• _About this exercise_: Copy out each line of the data below in which "helix" appears.
******************************
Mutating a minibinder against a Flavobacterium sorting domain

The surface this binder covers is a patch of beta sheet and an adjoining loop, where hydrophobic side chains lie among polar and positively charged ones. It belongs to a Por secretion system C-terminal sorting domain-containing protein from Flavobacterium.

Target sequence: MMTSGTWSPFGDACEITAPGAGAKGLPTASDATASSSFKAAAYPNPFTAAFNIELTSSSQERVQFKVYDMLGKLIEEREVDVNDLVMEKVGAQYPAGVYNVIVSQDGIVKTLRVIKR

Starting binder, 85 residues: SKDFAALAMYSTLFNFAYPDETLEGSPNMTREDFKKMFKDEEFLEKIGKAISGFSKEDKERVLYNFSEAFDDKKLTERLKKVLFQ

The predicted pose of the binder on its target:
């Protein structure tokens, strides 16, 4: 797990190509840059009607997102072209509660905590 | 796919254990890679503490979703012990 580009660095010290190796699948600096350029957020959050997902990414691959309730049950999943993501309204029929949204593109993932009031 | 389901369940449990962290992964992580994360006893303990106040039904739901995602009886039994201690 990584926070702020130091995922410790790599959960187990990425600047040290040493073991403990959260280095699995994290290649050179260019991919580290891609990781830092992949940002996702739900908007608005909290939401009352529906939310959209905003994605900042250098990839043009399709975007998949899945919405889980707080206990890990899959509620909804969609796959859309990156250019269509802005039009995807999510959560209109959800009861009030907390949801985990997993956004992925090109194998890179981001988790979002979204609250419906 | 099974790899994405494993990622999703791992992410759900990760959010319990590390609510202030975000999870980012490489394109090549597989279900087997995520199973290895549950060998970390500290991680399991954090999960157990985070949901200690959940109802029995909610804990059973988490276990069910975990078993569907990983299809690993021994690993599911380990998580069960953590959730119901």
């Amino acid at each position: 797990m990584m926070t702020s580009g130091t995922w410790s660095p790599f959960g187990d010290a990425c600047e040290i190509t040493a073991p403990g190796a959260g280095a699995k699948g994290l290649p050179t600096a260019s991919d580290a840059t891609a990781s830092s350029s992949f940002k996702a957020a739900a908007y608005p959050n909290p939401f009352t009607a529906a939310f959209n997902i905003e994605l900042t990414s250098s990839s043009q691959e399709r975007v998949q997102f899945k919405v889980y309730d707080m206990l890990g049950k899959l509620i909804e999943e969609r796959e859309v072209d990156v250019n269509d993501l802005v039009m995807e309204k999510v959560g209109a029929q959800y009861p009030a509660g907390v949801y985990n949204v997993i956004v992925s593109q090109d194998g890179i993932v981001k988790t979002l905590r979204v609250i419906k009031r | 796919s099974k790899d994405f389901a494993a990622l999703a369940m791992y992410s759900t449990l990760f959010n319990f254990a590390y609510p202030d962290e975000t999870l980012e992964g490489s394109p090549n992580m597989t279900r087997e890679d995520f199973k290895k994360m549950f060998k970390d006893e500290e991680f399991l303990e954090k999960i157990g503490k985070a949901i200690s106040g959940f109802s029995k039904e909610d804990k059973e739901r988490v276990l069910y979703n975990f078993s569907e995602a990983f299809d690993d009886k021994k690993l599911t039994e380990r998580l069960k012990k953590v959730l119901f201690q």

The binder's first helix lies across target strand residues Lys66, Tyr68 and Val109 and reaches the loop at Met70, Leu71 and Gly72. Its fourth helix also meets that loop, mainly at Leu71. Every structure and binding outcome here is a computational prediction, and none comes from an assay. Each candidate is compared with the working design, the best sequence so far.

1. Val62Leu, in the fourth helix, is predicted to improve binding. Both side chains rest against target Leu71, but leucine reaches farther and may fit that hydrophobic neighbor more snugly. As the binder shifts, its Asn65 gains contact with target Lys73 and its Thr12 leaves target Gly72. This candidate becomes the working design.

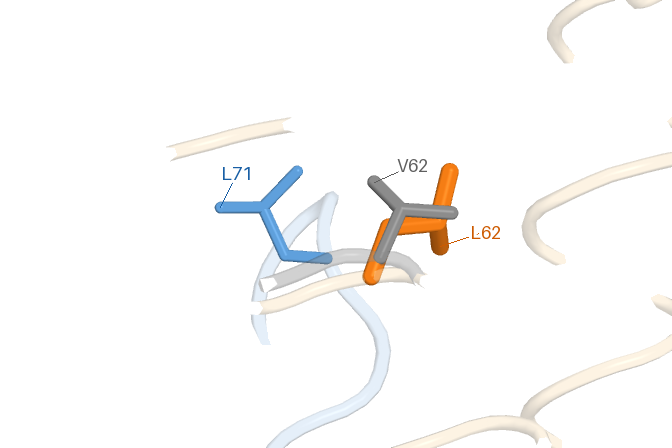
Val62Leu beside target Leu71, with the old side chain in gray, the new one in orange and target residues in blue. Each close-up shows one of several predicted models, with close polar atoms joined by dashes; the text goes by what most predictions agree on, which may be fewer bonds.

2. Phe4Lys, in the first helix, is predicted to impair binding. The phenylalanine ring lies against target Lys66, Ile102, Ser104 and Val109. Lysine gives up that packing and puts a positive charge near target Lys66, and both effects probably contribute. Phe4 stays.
******************************
• _Response for this exercise_:
The binder's first helix lies across target strand residues Lys66, Tyr68 and Val109 and reaches the loop at Met70, Leu71 and Gly72. Its fourth helix also meets that loop, mainly at Leu71. Every structure and binding outcome here is a computational prediction, and none comes from an assay. Each candidate is compared with the working design, the best sequence so far.
1. Val62Leu, in the fourth helix, is predicted to improve binding. Both side chains rest against target Leu71, but leucine reaches farther and may fit that hydrophobic neighbor more snugly. As the binder shifts, its Asn65 gains contact with target Lys73 and its Thr12 leaves target Gly72. This candidate becomes the working design.
2. Phe4Lys, in the first helix, is predicted to impair binding. The phenylalanine ring lies against target Lys66, Ile102, Ser104 and Val109. Lysine gives up that packing and puts a positive charge near target Lys66, and both effects probably contribute. Phe4 stays.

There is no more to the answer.